Aim of the exercise: How many lines in the material below contain the word "that"? Answer with the number alone.
Segment Open
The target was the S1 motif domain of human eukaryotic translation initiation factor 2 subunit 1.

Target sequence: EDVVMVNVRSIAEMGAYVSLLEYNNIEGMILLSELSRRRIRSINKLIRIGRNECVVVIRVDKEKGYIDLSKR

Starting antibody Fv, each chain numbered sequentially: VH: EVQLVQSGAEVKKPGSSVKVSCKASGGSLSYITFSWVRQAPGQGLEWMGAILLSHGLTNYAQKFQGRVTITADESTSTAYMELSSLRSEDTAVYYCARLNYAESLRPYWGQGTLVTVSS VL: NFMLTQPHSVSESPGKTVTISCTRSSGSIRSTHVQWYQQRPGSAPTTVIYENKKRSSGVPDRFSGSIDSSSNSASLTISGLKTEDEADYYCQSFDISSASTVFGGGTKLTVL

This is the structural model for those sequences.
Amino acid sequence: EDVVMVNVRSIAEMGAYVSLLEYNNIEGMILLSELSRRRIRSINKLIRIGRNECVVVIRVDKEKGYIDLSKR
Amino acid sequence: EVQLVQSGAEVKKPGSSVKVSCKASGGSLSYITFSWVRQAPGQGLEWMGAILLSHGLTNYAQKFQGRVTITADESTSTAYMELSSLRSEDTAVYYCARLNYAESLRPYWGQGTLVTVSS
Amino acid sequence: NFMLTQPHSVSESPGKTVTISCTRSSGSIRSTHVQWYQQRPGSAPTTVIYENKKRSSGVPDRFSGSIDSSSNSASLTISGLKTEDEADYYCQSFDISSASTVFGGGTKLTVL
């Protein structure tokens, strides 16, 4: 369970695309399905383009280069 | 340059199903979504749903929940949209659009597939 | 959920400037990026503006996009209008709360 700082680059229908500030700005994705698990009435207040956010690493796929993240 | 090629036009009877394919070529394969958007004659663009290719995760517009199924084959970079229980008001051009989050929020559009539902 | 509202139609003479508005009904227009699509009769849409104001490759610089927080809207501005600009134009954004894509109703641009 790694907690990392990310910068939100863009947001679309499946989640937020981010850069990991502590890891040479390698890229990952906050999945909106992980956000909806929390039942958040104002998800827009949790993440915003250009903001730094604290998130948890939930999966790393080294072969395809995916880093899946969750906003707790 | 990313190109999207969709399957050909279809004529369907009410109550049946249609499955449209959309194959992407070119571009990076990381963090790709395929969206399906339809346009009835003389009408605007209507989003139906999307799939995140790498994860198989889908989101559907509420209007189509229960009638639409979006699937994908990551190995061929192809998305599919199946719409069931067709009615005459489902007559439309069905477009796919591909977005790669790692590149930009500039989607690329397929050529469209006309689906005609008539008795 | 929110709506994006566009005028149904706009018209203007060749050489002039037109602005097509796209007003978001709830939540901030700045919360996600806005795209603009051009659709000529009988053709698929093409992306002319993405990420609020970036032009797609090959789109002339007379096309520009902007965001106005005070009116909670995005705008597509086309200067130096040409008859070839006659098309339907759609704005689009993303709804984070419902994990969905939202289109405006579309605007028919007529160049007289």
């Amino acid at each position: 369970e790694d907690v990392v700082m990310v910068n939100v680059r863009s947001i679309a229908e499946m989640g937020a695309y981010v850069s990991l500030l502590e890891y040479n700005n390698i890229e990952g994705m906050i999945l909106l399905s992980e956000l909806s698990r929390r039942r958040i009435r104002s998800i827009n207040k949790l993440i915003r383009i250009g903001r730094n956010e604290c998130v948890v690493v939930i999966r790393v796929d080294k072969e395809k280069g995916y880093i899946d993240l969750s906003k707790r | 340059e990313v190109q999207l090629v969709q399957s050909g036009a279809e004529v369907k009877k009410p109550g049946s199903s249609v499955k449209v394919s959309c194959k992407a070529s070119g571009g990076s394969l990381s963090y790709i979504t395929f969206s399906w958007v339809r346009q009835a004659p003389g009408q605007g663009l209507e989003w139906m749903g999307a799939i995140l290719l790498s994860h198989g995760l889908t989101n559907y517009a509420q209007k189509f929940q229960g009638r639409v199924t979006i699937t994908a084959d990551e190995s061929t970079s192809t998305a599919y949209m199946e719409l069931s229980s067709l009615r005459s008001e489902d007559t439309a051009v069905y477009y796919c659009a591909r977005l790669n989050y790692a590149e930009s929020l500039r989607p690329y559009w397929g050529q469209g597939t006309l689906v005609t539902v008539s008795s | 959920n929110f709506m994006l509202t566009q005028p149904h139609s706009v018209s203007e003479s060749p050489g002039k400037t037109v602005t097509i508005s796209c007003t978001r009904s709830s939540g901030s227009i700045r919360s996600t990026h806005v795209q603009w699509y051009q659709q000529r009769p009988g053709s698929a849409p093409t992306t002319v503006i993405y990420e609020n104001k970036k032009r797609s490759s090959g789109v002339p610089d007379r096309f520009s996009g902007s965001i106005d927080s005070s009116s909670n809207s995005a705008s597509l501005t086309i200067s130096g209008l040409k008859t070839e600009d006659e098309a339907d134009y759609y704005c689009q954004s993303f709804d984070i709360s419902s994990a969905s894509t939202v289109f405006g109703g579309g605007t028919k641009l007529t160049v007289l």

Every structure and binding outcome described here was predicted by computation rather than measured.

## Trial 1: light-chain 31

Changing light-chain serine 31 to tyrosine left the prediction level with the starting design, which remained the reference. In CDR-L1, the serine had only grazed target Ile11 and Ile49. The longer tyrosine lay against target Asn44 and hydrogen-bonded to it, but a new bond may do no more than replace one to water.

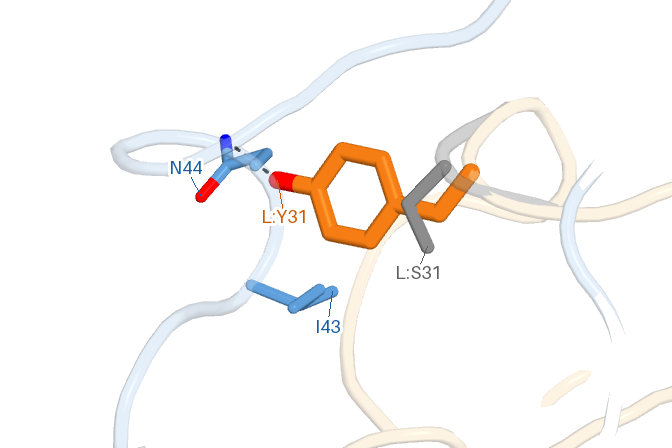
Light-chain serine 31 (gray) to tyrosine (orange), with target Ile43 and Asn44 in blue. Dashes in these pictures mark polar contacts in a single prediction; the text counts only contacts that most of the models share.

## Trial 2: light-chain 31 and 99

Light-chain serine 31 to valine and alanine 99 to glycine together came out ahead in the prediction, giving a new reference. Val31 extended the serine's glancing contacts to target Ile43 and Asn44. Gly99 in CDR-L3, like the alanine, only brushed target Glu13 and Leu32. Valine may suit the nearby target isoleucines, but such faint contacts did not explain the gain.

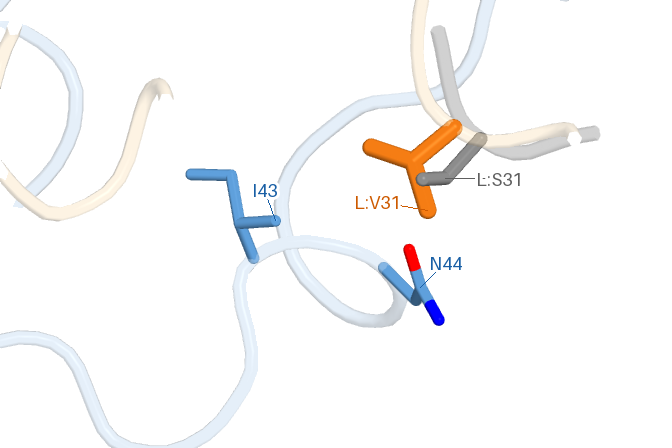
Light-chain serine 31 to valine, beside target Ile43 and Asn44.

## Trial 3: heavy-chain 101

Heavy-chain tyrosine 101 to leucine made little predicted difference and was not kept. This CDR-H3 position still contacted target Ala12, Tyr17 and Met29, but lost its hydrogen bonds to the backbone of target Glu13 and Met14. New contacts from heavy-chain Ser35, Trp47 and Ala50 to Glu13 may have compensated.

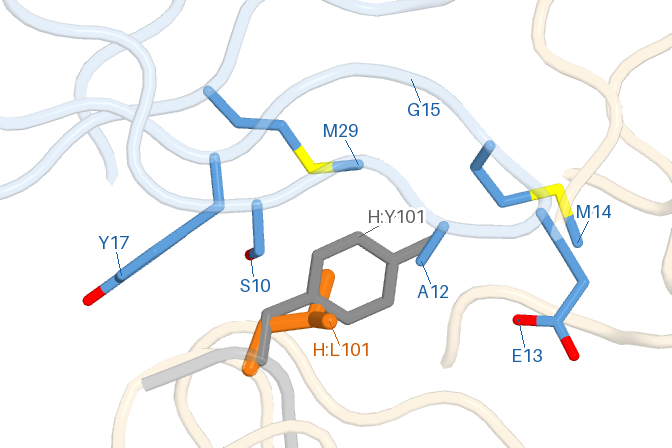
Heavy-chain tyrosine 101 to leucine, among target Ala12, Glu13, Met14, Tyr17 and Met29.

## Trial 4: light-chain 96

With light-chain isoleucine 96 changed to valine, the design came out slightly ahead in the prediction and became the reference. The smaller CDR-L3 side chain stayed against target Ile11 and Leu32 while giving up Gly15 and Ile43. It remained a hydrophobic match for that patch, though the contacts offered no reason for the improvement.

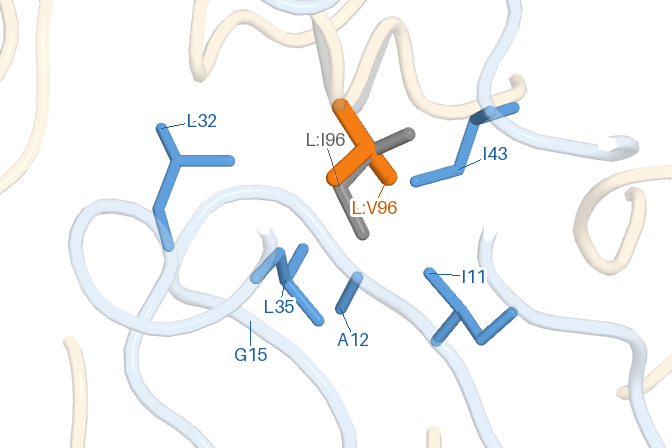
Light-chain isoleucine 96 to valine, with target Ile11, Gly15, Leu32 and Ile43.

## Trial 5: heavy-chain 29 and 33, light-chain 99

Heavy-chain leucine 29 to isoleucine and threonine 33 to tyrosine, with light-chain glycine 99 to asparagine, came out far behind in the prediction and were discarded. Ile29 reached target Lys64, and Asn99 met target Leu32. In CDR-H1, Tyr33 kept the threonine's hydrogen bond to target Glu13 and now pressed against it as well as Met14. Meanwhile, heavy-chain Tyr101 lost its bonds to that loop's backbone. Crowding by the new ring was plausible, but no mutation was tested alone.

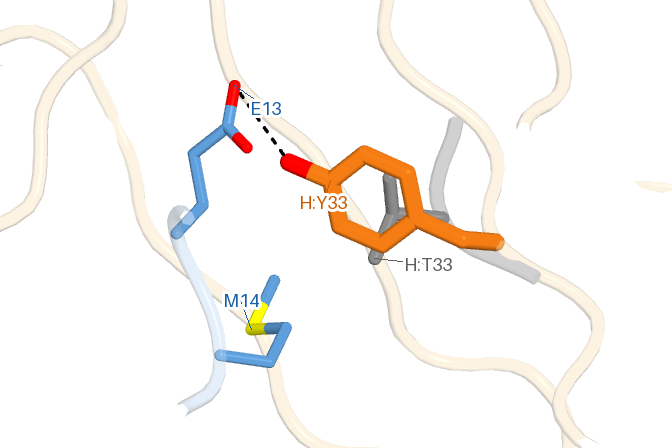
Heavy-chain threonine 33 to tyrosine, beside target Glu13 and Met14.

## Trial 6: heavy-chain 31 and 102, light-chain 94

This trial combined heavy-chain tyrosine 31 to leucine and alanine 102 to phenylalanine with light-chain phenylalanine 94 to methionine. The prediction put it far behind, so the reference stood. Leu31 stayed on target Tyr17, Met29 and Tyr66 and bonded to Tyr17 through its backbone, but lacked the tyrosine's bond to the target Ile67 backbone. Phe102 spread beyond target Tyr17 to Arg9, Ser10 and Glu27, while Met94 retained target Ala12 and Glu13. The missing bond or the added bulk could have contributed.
Segment Closed
Response: 3